Krisztina Turi Nemenyi, Ph.D has held various leadership positions in the regulatory affairs and quality field throughout their career. Krisztina currently serves as the SVP of Regulatory Affairs and Quality at Cyteir Therapeutics, where they are responsible for the establishment of successful regulatory strategies for the development and approval of the company's products. Prior to this, they worked at Takeda in multiple roles, including Vice President of Global Program Lead Oncology, Vice President of Global Regulatory Affairs Oncology, and Vice President of Regulatory Affairs for Emerging Markets and Marketed Products. Before joining Takeda, they held positions at Bristol-Myers Squibb, Bayer HealthCare, Baxter Healthcare, and American Pharmaceutical, where they gained extensive experience in regulatory strategy, management, and compliance.

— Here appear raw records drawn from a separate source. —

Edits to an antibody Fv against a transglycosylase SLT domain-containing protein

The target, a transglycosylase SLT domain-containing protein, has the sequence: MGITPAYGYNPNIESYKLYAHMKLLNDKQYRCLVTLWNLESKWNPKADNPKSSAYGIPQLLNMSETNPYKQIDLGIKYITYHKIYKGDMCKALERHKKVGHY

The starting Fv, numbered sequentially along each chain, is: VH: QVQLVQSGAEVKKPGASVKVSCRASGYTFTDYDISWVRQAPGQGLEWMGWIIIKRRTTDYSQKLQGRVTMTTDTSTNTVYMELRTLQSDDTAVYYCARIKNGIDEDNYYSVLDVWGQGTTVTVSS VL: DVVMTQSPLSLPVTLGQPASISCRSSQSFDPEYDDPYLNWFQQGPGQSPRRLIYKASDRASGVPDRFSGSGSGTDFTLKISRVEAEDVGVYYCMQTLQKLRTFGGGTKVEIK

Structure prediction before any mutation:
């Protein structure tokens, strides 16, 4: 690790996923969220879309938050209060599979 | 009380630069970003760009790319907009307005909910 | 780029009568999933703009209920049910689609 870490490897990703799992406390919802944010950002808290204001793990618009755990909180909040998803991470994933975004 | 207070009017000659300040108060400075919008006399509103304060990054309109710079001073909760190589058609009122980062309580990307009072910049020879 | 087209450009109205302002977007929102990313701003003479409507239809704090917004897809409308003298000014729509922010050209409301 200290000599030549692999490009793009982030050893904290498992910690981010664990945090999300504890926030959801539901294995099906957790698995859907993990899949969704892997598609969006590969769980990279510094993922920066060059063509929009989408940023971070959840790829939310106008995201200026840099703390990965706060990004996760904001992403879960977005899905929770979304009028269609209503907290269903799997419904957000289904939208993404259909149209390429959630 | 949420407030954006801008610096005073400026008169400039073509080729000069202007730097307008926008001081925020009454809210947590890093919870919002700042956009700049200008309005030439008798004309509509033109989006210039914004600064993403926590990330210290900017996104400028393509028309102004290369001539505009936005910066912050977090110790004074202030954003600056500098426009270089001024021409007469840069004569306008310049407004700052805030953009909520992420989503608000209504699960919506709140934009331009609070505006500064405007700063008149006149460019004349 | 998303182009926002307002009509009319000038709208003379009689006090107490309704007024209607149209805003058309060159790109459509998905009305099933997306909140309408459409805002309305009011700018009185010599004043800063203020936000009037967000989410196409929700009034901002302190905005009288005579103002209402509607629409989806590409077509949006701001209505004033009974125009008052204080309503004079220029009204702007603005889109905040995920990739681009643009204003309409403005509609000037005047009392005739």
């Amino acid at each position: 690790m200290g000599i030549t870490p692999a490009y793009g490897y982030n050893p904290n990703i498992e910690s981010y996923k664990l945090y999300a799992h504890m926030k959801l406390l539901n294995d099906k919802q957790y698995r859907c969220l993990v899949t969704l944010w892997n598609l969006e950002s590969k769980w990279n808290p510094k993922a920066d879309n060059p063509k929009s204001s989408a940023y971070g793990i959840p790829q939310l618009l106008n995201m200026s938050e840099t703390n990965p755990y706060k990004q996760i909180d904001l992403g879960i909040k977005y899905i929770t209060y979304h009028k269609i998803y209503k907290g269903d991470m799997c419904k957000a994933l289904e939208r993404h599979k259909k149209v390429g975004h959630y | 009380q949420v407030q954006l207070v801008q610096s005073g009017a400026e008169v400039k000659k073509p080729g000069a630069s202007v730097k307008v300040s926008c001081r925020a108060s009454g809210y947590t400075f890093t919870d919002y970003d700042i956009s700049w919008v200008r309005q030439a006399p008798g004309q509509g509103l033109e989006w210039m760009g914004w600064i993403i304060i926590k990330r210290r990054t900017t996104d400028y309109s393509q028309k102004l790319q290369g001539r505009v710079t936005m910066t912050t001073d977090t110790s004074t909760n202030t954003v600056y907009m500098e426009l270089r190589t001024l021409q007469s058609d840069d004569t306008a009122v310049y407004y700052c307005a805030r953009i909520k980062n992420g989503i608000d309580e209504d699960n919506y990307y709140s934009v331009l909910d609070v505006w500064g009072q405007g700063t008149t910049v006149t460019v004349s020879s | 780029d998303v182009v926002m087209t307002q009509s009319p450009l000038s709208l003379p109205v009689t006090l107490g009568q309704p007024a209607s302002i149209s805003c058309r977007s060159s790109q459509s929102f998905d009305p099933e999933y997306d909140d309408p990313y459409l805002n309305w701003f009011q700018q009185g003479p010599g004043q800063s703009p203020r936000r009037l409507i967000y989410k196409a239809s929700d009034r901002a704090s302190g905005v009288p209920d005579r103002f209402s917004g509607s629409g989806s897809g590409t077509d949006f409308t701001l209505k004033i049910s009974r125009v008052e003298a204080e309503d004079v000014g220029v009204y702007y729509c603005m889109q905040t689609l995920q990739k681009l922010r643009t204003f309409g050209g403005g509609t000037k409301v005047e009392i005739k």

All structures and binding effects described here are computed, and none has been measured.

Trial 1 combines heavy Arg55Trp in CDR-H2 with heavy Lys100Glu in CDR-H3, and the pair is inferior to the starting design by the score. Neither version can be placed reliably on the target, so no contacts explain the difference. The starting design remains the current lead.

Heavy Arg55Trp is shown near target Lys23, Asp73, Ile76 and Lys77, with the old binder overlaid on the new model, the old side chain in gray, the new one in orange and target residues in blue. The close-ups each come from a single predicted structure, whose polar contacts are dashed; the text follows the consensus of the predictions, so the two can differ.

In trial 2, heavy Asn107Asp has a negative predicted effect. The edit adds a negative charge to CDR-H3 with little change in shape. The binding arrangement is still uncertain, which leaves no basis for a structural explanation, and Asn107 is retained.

Krisztina Turi Nemenyi, Ph.D, obtained their Ph.D in Chemical Engineering from the Technical University of Vienna in 1998, specializing in Environmental Chemistry. Krisztina also holds a Master's degree in Chemical Engineering with a specialization in Biochemistry, which they earned from the Technical University of Budapest in 1994. Recently, in 2021, they completed their Master of Business Administration (MBA) from the Massachusetts Institute of Technology.